▸ **The data**:
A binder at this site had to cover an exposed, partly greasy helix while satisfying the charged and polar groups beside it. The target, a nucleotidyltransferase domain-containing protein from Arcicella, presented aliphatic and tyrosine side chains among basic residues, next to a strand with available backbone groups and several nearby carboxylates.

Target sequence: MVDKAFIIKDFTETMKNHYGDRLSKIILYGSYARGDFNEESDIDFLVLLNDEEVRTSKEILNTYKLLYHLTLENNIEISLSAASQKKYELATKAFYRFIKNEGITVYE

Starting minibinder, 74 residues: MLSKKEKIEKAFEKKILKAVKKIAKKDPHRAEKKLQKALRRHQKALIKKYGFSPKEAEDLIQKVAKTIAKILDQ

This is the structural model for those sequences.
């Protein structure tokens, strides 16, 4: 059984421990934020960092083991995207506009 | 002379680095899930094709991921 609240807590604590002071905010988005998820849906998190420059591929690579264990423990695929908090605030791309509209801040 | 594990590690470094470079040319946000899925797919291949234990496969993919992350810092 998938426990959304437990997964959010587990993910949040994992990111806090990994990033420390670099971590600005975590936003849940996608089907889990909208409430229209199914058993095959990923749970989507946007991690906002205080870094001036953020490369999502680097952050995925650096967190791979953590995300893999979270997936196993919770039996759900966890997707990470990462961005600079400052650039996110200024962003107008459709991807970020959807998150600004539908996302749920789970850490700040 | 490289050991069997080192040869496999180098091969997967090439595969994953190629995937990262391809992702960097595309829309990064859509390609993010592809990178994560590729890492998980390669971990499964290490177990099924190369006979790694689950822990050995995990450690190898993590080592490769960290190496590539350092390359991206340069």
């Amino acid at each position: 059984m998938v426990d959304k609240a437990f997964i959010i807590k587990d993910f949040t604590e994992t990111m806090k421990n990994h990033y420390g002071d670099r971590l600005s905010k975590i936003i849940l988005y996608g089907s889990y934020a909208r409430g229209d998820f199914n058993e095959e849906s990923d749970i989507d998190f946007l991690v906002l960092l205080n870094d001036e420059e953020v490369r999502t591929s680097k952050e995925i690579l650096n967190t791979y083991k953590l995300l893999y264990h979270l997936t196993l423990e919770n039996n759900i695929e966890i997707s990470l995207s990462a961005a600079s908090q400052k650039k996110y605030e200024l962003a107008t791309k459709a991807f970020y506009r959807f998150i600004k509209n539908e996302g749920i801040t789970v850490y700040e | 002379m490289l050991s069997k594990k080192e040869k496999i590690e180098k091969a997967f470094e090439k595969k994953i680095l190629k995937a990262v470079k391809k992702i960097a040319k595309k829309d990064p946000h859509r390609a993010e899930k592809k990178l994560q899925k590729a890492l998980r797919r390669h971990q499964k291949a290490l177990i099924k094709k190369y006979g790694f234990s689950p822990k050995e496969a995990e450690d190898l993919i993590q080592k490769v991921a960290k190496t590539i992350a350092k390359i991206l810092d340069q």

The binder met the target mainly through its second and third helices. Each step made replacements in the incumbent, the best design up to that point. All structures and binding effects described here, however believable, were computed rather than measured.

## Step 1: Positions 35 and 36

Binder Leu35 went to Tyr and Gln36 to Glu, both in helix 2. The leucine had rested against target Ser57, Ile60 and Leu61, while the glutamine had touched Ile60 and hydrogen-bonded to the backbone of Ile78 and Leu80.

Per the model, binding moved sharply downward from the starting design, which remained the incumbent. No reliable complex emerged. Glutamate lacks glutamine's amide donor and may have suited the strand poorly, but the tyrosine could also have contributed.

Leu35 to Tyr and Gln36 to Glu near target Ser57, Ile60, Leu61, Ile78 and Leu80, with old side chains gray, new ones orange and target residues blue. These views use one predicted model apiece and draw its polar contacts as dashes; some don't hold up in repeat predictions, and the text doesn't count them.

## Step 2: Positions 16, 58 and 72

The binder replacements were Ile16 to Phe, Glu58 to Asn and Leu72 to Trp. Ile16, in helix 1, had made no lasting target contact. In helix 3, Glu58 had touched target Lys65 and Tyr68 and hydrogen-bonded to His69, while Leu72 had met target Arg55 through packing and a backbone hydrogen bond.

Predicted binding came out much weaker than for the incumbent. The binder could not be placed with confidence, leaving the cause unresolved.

▸ **Prompt**: For the lines from the one containing "## Step 2: Positions 16, 58 and 72" through the end of the listing above, output each exactly and leave out the rest.

▸ **Output**:
## Step 2: Positions 16, 58 and 72

The binder replacements were Ile16 to Phe, Glu58 to Asn and Leu72 to Trp. Ile16, in helix 1, had made no lasting target contact. In helix 3, Glu58 had touched target Lys65 and Tyr68 and hydrogen-bonded to His69, while Leu72 had met target Arg55 through packing and a backbone hydrogen bond.

Predicted binding came out much weaker than for the incumbent. The binder could not be placed with confidence, leaving the cause unresolved.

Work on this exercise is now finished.